Content starts

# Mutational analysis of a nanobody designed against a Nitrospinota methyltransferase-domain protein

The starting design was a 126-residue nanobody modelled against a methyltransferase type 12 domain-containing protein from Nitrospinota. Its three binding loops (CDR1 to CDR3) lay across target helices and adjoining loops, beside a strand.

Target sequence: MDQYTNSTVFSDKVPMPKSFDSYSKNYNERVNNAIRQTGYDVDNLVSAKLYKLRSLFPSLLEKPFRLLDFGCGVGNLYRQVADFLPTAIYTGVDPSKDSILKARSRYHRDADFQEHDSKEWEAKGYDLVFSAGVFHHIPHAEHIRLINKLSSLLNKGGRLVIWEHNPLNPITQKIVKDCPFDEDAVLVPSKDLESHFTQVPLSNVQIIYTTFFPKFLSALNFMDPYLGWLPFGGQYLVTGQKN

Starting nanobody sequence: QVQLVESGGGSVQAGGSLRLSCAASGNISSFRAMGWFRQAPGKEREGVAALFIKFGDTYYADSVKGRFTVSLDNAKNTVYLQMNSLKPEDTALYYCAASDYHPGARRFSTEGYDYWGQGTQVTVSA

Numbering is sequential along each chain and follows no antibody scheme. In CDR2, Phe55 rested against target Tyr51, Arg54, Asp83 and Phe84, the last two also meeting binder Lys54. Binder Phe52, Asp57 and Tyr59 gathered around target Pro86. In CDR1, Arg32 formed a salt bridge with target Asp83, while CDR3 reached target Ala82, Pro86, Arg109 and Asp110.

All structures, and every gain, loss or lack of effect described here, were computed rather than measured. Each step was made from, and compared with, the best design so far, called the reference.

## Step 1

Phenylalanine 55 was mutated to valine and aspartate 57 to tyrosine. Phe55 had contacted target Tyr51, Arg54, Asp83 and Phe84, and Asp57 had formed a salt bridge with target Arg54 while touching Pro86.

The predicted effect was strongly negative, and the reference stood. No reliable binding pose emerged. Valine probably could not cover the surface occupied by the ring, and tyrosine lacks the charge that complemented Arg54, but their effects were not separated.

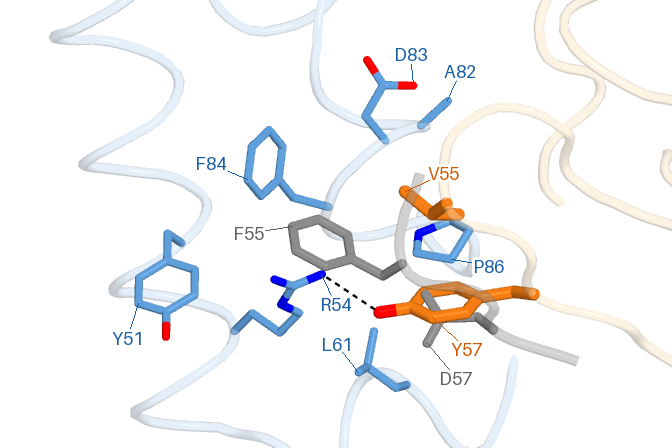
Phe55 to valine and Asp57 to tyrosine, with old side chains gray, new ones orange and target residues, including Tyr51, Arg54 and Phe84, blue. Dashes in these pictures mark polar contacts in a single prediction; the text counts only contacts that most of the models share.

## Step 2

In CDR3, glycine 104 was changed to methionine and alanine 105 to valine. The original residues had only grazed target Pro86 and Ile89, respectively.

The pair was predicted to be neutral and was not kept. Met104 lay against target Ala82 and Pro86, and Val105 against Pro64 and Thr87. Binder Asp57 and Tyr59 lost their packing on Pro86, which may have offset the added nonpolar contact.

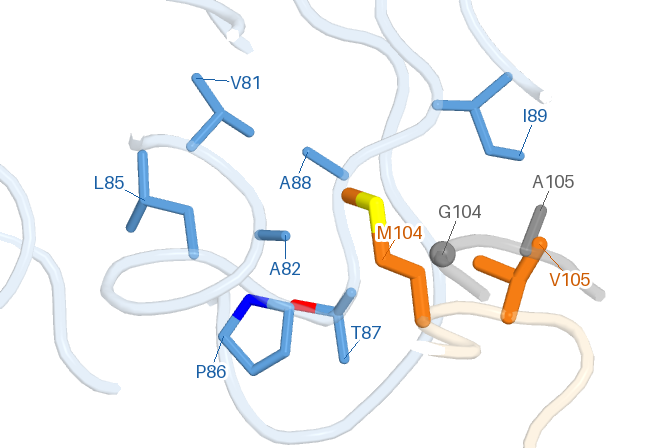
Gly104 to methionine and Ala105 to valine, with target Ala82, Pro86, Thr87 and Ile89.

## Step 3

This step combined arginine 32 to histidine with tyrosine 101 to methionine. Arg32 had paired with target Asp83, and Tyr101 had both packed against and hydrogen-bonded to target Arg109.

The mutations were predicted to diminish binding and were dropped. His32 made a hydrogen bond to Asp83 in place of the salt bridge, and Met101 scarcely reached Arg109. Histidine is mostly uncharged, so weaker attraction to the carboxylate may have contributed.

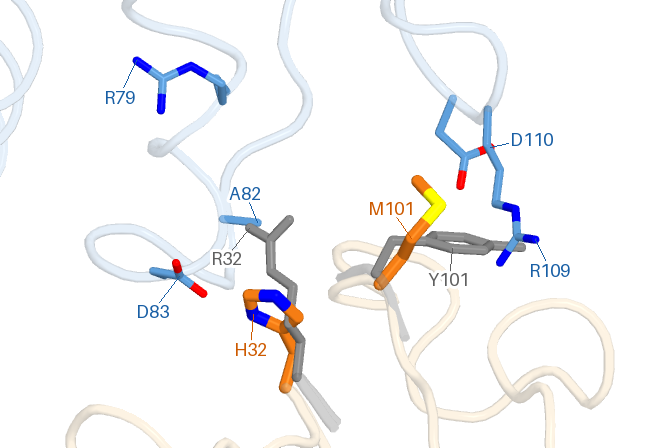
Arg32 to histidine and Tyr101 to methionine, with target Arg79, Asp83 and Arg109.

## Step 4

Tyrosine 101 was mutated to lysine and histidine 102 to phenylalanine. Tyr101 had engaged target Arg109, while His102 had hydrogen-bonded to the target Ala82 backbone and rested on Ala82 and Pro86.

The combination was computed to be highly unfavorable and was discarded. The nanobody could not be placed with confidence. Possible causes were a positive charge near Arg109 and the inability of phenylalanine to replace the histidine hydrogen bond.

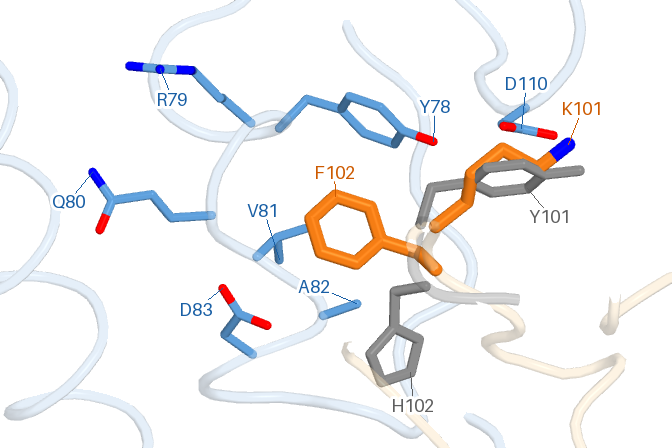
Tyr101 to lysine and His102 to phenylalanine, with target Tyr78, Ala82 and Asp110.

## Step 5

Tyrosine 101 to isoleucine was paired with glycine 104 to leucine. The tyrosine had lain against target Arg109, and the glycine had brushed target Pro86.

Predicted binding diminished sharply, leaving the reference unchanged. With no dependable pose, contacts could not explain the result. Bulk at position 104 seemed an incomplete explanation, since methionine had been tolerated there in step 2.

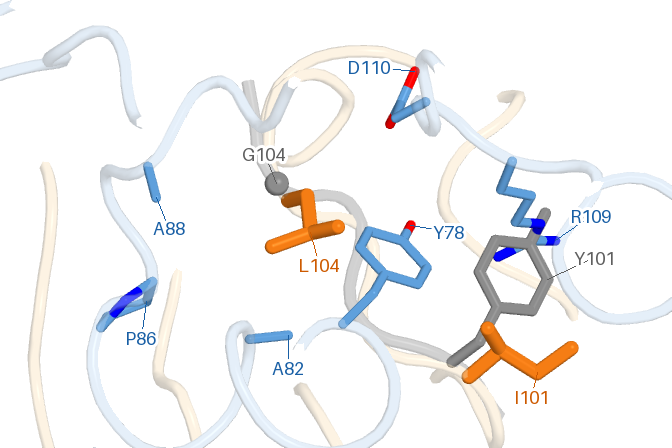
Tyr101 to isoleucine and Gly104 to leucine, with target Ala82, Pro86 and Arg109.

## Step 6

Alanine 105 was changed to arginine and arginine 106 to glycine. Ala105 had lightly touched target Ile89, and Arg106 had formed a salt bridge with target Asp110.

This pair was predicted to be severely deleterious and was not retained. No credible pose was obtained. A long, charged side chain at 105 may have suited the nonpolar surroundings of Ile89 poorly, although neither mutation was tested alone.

Content ends
Content starts

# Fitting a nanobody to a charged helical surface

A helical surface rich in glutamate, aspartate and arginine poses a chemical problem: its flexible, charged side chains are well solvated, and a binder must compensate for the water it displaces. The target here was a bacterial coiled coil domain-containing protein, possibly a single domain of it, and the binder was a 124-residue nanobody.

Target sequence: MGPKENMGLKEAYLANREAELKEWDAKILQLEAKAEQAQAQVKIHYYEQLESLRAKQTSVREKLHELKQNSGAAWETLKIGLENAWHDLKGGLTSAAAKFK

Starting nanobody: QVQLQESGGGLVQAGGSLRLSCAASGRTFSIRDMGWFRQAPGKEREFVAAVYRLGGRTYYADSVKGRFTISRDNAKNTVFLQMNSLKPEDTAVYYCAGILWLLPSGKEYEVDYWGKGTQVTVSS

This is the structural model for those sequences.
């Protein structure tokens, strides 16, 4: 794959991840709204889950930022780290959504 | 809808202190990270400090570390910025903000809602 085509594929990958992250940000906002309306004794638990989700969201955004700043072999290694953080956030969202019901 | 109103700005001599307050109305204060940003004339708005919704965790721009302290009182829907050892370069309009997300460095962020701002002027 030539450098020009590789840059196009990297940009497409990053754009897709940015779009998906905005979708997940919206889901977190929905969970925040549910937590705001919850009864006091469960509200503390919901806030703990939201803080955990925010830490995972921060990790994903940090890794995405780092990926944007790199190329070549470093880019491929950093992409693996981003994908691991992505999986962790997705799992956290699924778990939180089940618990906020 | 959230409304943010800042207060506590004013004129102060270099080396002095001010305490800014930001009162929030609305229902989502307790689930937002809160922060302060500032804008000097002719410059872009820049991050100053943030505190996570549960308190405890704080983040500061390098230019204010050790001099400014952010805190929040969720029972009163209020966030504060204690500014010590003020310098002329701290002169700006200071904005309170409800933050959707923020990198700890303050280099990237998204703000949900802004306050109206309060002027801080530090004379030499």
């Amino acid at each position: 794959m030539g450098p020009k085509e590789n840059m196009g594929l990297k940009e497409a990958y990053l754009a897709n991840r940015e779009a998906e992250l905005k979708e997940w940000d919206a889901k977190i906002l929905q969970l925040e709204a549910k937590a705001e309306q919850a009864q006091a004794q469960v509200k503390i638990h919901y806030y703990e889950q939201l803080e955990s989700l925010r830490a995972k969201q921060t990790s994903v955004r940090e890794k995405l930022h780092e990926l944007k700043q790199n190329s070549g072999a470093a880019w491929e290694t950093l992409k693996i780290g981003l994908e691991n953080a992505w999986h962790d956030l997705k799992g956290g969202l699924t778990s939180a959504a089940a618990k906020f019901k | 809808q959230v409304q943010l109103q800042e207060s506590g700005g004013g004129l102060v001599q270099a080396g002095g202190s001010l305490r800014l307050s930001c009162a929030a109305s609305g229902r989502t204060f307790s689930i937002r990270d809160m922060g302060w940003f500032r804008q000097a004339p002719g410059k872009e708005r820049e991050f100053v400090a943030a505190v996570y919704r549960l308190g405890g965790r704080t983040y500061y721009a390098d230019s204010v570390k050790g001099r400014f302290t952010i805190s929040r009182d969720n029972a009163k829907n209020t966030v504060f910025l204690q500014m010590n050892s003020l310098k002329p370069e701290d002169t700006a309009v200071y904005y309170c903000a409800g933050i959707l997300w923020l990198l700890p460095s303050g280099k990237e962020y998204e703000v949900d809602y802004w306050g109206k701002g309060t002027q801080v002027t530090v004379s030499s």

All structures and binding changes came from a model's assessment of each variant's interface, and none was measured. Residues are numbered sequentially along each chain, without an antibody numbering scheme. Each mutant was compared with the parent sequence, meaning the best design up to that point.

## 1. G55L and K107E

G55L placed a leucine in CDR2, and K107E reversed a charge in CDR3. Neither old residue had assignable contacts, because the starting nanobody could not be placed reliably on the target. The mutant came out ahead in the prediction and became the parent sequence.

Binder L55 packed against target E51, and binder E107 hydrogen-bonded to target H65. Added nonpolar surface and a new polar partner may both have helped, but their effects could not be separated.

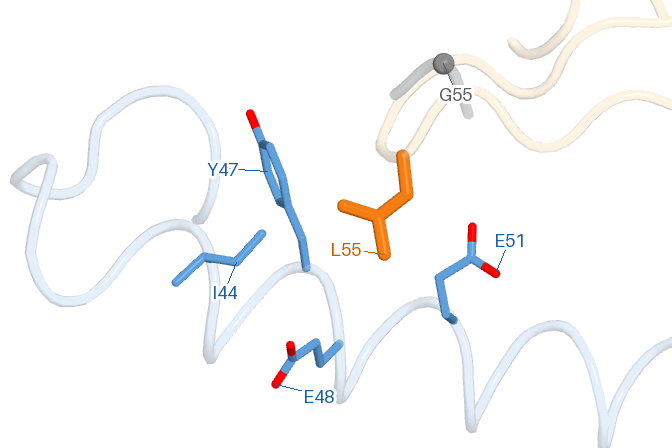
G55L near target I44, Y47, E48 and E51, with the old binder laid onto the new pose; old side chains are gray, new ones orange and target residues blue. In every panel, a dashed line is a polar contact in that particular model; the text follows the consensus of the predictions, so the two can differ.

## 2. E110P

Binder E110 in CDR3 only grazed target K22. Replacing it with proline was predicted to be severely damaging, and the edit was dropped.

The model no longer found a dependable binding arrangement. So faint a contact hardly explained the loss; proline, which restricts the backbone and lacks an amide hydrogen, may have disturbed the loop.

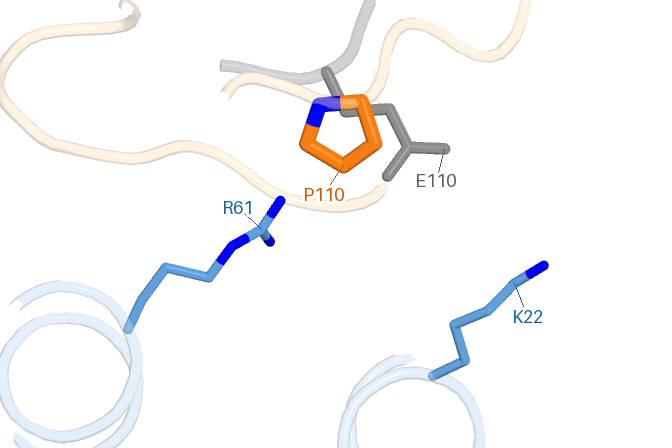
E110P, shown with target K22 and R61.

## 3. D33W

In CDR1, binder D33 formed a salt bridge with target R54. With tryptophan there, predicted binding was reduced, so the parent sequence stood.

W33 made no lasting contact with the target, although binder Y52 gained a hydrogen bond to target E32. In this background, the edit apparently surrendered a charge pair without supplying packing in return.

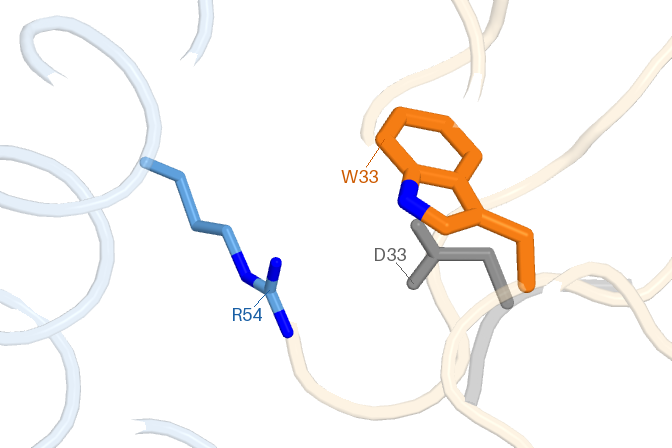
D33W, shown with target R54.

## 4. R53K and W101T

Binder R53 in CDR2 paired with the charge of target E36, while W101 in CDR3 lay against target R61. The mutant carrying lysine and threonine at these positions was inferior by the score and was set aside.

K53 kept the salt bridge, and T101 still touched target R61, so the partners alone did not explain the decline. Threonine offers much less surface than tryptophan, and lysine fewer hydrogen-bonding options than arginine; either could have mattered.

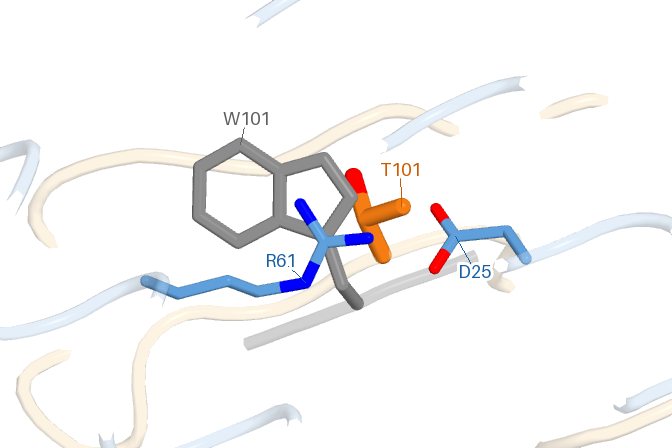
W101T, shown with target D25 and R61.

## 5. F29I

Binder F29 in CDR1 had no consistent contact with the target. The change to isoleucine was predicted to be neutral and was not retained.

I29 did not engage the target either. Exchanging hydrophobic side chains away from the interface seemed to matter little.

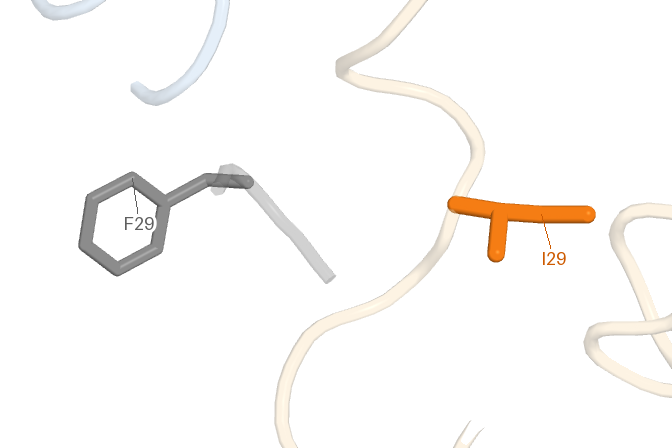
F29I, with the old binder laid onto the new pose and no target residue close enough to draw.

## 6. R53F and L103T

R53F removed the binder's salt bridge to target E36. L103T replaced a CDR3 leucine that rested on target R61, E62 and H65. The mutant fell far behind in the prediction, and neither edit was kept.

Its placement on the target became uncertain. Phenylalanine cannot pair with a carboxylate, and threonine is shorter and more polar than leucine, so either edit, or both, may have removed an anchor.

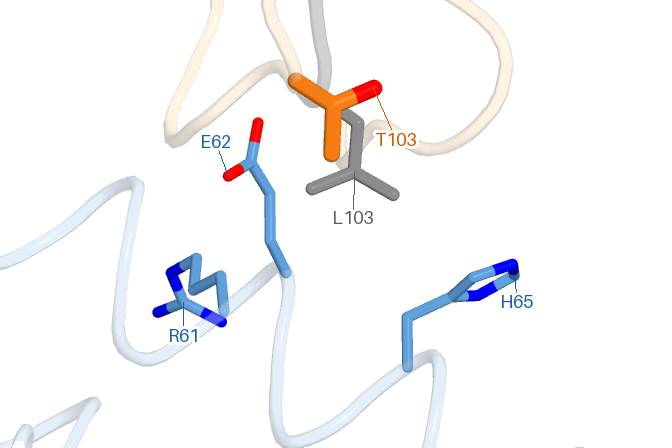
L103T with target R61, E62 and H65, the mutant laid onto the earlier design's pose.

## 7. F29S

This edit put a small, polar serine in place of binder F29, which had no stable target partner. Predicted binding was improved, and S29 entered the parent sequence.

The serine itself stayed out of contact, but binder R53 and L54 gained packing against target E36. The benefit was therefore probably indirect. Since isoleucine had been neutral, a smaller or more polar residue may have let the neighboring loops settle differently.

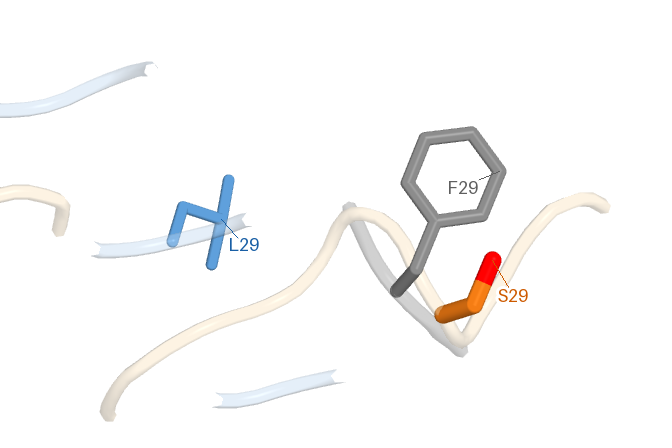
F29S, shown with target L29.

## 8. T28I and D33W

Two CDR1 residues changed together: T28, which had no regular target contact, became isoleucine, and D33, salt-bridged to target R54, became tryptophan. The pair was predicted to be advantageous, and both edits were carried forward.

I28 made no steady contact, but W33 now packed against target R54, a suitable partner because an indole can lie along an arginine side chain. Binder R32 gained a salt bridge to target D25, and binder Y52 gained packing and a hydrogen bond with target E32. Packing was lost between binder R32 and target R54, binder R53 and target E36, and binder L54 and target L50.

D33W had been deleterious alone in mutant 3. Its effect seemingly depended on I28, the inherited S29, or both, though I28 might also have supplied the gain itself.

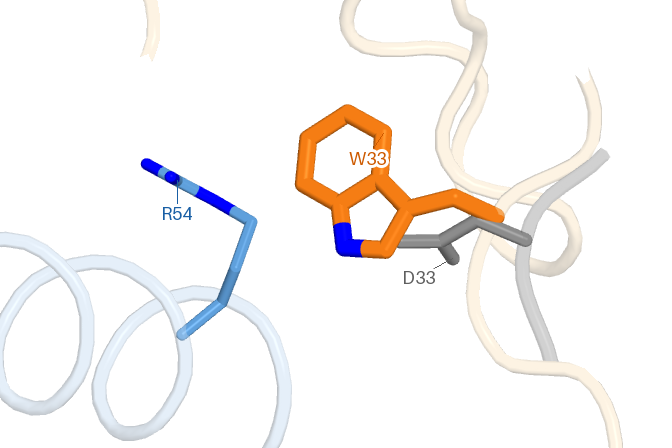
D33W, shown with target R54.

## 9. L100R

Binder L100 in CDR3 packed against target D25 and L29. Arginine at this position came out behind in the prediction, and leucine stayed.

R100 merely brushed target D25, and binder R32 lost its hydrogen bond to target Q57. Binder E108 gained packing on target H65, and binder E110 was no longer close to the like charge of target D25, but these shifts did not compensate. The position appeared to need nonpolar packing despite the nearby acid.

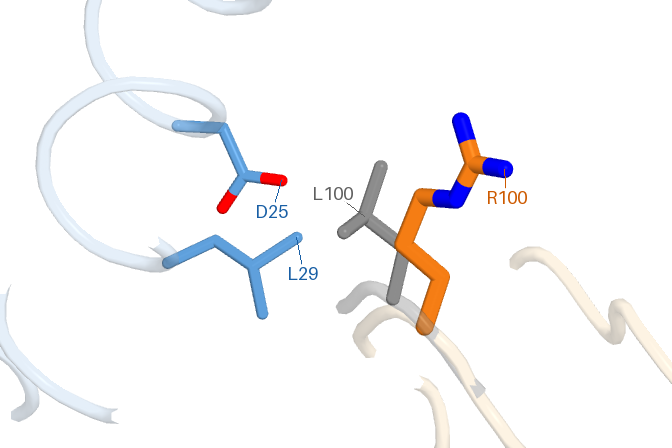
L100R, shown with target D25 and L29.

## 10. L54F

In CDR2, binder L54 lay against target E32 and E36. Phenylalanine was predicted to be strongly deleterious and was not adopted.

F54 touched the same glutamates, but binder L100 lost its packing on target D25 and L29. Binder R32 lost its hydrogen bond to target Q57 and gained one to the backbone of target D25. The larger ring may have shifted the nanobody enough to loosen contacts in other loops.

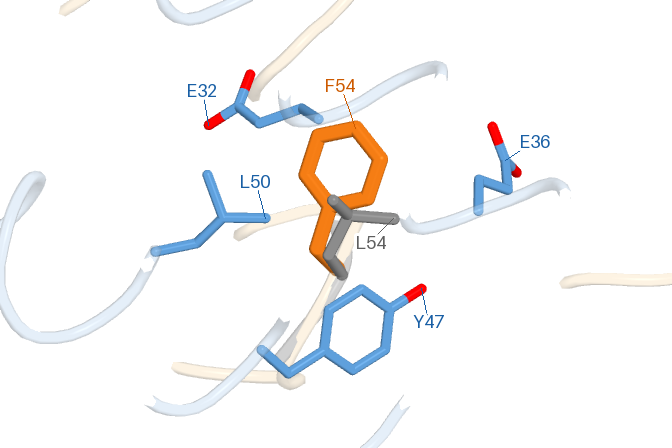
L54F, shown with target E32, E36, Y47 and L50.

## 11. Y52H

Content ends

Activity:
Please, from the material above, copy only the lines from the line with "Tyr101 to lysine" up to and including the line with "Tyrosine 101 to isoleucine", exactly as written.

Solution for this task:
Tyr101 to lysine and His102 to phenylalanine, with target Tyr78, Ala82 and Asp110.

## Step 5

Tyrosine 101 to isoleucine was paired with glycine 104 to leucine. The tyrosine had lain against target Arg109, and the glycine had brushed target Pro86.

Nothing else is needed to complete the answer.